Tugend-Imperialismus. Deutschlands offene Türen für Flüchtlinge stoßen vor allem in Mittelosteuropa auf Unverständnis und Ablehnung.

Das Migranten- und Flüchtlingsproblem in Deutschland ist zum Psychodrama Angela Merkels geworden. Seit fast zwei Monaten weigert sich die Bundeskanzlerin in obstinater Selbstgerechtigkeit, die Folgen ihrer Entscheidung, die Grenzen für Flüchtlinge und Immigranten zu öffnen, zur Kenntnis zu nehmen und wiederholt stereotyp ihr „Wir schaffen das!“. Was eigentlich „wir schaffen“, sagt sie nicht. Die Verteilung und Unterbringung vielleicht gerade noch – aber Integration in Arbeitsmarkt, Schule, Gesellschaft?

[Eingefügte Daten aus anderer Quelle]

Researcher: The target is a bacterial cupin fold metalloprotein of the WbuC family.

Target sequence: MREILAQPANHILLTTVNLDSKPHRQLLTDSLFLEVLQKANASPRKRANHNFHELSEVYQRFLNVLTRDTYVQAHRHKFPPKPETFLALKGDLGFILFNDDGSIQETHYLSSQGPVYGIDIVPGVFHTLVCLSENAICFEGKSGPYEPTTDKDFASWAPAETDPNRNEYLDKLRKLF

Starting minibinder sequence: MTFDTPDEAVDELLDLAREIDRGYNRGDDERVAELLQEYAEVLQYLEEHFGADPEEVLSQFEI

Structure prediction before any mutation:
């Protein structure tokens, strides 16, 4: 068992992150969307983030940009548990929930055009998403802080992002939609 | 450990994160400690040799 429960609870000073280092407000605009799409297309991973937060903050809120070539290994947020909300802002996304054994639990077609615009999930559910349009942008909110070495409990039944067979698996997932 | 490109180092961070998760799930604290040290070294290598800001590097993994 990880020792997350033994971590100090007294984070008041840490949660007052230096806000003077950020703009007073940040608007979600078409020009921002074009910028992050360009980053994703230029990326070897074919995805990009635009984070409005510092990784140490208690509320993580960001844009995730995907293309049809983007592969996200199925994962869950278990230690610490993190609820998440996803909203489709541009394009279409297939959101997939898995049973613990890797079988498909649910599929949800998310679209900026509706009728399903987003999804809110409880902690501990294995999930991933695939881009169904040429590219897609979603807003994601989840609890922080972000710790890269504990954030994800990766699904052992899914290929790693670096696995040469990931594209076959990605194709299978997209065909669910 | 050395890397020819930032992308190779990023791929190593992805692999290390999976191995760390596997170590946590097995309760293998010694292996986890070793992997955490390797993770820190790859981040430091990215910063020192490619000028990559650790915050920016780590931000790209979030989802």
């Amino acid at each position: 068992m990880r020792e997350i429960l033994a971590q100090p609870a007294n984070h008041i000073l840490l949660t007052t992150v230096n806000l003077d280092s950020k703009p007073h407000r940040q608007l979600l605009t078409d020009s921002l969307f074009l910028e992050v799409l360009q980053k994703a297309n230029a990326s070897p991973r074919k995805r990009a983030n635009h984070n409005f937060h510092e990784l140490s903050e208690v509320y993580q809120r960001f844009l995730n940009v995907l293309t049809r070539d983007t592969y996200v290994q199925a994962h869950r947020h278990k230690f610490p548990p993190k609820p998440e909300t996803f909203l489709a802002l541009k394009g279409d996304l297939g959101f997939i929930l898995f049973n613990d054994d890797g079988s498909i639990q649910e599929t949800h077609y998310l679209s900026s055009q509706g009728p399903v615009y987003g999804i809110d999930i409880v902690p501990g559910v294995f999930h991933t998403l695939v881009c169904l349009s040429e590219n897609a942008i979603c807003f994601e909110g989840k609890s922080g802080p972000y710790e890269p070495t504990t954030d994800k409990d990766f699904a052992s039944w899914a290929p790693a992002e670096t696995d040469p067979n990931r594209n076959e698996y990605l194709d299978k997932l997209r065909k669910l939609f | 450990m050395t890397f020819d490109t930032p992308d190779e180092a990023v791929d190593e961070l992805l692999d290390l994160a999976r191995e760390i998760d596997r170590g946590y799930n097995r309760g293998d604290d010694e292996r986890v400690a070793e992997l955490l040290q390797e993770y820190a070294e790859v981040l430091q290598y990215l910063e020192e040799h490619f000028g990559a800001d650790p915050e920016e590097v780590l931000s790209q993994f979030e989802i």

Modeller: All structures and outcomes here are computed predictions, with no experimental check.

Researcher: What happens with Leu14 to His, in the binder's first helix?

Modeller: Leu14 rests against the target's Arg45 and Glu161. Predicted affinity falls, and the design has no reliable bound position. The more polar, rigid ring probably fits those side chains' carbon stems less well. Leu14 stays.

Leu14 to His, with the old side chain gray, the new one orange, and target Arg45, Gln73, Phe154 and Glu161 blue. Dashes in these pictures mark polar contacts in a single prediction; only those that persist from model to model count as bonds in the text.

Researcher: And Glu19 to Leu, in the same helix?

Als die Kanzlerin Anfang September ankündigte, Deutschland werde keine Migranten, die über Ungarn und Österreich an die deutschen Grenzen kommen, zurückschicken – auch dann nicht, wenn sie nicht registriert seien, ist das als eine spontane Reaktion auf einen unmittelbaren Notstand verstanden worden. In kurzer Zeit werde man wieder zur „Normalität“ zurückkehren. Aber seither gibt es keine Normalität mehr, wenn darunter die Kontrolle der Grenzen verstanden wird.

Es ist nicht die erste abrupte Abkehr von vermeintlich unverrückbaren Positionen der Kanzlerin und ihrer Partei. Das war so bei der „Energiewende“, der Abschaffung der Wehrpflicht, der Frauenquote in Vorständen und dem Mindestlohn. Viele meinen, an dieser neuesten Kehrtwende Merkels einen dahinterliegenden religiösen Antrieb zu erkennen.

Als „Hohepriesterin der deutschen Flüchtlingspolitik“, hat sie ein deutscher Kommentator sarkastisch bezeichnet. Das Kanzleramt nennt er den Berliner Heiligen Stuhl, der die Devise ausgebe: Christenpflicht bricht europäisches Recht. Sie ersetze „Recht und politische Gestaltungsfähigkeit durch Nächstenliebe“.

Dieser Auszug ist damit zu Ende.